**Records excerpted from a collection**
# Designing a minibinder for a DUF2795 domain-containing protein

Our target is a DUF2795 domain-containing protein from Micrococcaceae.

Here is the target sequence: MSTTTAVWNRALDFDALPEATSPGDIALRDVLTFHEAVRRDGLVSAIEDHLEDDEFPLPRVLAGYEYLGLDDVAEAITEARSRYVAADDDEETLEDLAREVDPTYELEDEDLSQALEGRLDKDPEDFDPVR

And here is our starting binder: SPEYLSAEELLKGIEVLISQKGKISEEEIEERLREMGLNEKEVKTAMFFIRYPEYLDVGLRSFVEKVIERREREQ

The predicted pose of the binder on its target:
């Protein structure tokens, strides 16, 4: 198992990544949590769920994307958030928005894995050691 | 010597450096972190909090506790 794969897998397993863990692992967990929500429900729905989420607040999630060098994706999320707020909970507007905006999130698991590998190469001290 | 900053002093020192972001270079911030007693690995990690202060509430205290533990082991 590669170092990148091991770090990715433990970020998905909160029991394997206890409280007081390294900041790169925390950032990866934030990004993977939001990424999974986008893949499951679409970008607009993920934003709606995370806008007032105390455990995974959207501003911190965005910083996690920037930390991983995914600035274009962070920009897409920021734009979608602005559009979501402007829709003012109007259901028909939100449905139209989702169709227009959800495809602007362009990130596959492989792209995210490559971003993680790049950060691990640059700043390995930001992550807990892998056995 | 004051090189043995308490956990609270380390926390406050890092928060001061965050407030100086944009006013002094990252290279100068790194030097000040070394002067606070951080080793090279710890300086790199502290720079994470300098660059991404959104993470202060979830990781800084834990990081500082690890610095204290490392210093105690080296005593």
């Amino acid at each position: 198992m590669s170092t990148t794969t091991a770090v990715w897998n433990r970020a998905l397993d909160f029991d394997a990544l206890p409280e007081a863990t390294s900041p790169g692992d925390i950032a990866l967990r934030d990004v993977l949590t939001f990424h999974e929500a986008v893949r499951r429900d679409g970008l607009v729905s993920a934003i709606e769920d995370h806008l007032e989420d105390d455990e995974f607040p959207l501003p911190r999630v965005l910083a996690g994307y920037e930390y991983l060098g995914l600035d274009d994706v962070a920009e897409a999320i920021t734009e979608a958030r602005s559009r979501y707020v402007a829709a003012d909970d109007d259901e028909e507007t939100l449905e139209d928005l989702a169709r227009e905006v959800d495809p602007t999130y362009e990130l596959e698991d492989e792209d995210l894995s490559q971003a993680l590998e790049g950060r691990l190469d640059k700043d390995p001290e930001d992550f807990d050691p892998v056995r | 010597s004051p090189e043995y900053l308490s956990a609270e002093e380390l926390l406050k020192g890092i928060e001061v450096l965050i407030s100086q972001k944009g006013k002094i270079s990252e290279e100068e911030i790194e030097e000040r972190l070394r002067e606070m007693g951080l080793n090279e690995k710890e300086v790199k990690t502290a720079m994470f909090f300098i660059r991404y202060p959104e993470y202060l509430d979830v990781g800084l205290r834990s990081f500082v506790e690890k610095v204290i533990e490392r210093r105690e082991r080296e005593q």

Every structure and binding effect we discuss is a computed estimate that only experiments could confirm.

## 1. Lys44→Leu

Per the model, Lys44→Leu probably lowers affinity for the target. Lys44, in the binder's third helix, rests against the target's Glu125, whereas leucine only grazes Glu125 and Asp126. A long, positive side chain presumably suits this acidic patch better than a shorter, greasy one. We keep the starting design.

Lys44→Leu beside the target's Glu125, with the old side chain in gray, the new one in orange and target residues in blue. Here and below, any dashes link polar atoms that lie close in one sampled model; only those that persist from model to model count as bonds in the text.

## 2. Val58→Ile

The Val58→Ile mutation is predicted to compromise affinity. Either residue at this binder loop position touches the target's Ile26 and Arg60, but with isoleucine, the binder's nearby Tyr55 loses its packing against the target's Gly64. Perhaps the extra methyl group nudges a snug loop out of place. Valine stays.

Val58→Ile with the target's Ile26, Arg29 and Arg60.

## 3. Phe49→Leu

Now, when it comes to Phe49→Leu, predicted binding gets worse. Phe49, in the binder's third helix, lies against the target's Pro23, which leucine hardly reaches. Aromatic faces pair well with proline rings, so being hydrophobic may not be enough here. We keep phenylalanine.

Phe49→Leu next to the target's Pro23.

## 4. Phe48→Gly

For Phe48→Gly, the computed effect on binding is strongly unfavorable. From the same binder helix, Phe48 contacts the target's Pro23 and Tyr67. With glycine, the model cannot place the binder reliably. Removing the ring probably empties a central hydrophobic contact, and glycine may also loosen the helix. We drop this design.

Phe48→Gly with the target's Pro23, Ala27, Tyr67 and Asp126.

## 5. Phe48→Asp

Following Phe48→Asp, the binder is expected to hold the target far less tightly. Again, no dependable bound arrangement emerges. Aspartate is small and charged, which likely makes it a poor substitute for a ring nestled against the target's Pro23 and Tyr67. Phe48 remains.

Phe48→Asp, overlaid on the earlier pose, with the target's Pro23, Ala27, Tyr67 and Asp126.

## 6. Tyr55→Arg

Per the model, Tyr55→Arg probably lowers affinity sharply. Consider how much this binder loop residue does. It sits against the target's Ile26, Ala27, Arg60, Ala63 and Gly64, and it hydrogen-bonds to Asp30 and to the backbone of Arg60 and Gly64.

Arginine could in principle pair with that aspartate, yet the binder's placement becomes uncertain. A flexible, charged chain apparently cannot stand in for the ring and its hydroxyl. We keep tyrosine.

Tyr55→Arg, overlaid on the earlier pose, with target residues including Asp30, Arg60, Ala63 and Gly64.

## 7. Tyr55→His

**To do**
Every line of the data above should be output exactly as written.

**Answer section**
# Designing a minibinder for a DUF2795 domain-containing protein

Our target is a DUF2795 domain-containing protein from Micrococcaceae.

Here is the target sequence: MSTTTAVWNRALDFDALPEATSPGDIALRDVLTFHEAVRRDGLVSAIEDHLEDDEFPLPRVLAGYEYLGLDDVAEAITEARSRYVAADDDEETLEDLAREVDPTYELEDEDLSQALEGRLDKDPEDFDPVR

And here is our starting binder: SPEYLSAEELLKGIEVLISQKGKISEEEIEERLREMGLNEKEVKTAMFFIRYPEYLDVGLRSFVEKVIERREREQ

The predicted pose of the binder on its target:
């Protein structure tokens, strides 16, 4: 198992990544949590769920994307958030928005894995050691 | 010597450096972190909090506790 794969897998397993863990692992967990929500429900729905989420607040999630060098994706999320707020909970507007905006999130698991590998190469001290 | 900053002093020192972001270079911030007693690995990690202060509430205290533990082991 590669170092990148091991770090990715433990970020998905909160029991394997206890409280007081390294900041790169925390950032990866934030990004993977939001990424999974986008893949499951679409970008607009993920934003709606995370806008007032105390455990995974959207501003911190965005910083996690920037930390991983995914600035274009962070920009897409920021734009979608602005559009979501402007829709003012109007259901028909939100449905139209989702169709227009959800495809602007362009990130596959492989792209995210490559971003993680790049950060691990640059700043390995930001992550807990892998056995 | 004051090189043995308490956990609270380390926390406050890092928060001061965050407030100086944009006013002094990252290279100068790194030097000040070394002067606070951080080793090279710890300086790199502290720079994470300098660059991404959104993470202060979830990781800084834990990081500082690890610095204290490392210093105690080296005593």
């Amino acid at each position: 198992m590669s170092t990148t794969t091991a770090v990715w897998n433990r970020a998905l397993d909160f029991d394997a990544l206890p409280e007081a863990t390294s900041p790169g692992d925390i950032a990866l967990r934030d990004v993977l949590t939001f990424h999974e929500a986008v893949r499951r429900d679409g970008l607009v729905s993920a934003i709606e769920d995370h806008l007032e989420d105390d455990e995974f607040p959207l501003p911190r999630v965005l910083a996690g994307y920037e930390y991983l060098g995914l600035d274009d994706v962070a920009e897409a999320i920021t734009e979608a958030r602005s559009r979501y707020v402007a829709a003012d909970d109007d259901e028909e507007t939100l449905e139209d928005l989702a169709r227009e905006v959800d495809p602007t999130y362009e990130l596959e698991d492989e792209d995210l894995s490559q971003a993680l590998e790049g950060r691990l190469d640059k700043d390995p001290e930001d992550f807990d050691p892998v056995r | 010597s004051p090189e043995y900053l308490s956990a609270e002093e380390l926390l406050k020192g890092i928060e001061v450096l965050i407030s100086q972001k944009g006013k002094i270079s990252e290279e100068e911030i790194e030097e000040r972190l070394r002067e606070m007693g951080l080793n090279e690995k710890e300086v790199k990690t502290a720079m994470f909090f300098i660059r991404y202060p959104e993470y202060l509430d979830v990781g800084l205290r834990s990081f500082v506790e690890k610095v204290i533990e490392r210093r105690e082991r080296e005593q």

Every structure and binding effect we discuss is a computed estimate that only experiments could confirm.

## 1. Lys44→Leu

Per the model, Lys44→Leu probably lowers affinity for the target. Lys44, in the binder's third helix, rests against the target's Glu125, whereas leucine only grazes Glu125 and Asp126. A long, positive side chain presumably suits this acidic patch better than a shorter, greasy one. We keep the starting design.

Lys44→Leu beside the target's Glu125, with the old side chain in gray, the new one in orange and target residues in blue. Here and below, any dashes link polar atoms that lie close in one sampled model; only those that persist from model to model count as bonds in the text.

## 2. Val58→Ile

The Val58→Ile mutation is predicted to compromise affinity. Either residue at this binder loop position touches the target's Ile26 and Arg60, but with isoleucine, the binder's nearby Tyr55 loses its packing against the target's Gly64. Perhaps the extra methyl group nudges a snug loop out of place. Valine stays.

Val58→Ile with the target's Ile26, Arg29 and Arg60.

## 3. Phe49→Leu

Now, when it comes to Phe49→Leu, predicted binding gets worse. Phe49, in the binder's third helix, lies against the target's Pro23, which leucine hardly reaches. Aromatic faces pair well with proline rings, so being hydrophobic may not be enough here. We keep phenylalanine.

Phe49→Leu next to the target's Pro23.

## 4. Phe48→Gly

For Phe48→Gly, the computed effect on binding is strongly unfavorable. From the same binder helix, Phe48 contacts the target's Pro23 and Tyr67. With glycine, the model cannot place the binder reliably. Removing the ring probably empties a central hydrophobic contact, and glycine may also loosen the helix. We drop this design.

Phe48→Gly with the target's Pro23, Ala27, Tyr67 and Asp126.

## 5. Phe48→Asp

Following Phe48→Asp, the binder is expected to hold the target far less tightly. Again, no dependable bound arrangement emerges. Aspartate is small and charged, which likely makes it a poor substitute for a ring nestled against the target's Pro23 and Tyr67. Phe48 remains.

Phe48→Asp, overlaid on the earlier pose, with the target's Pro23, Ala27, Tyr67 and Asp126.

## 6. Tyr55→Arg

Per the model, Tyr55→Arg probably lowers affinity sharply. Consider how much this binder loop residue does. It sits against the target's Ile26, Ala27, Arg60, Ala63 and Gly64, and it hydrogen-bonds to Asp30 and to the backbone of Arg60 and Gly64.

Arginine could in principle pair with that aspartate, yet the binder's placement becomes uncertain. A flexible, charged chain apparently cannot stand in for the ring and its hydroxyl. We keep tyrosine.

Tyr55→Arg, overlaid on the earlier pose, with target residues including Asp30, Arg60, Ala63 and Gly64.

## 7. Tyr55→His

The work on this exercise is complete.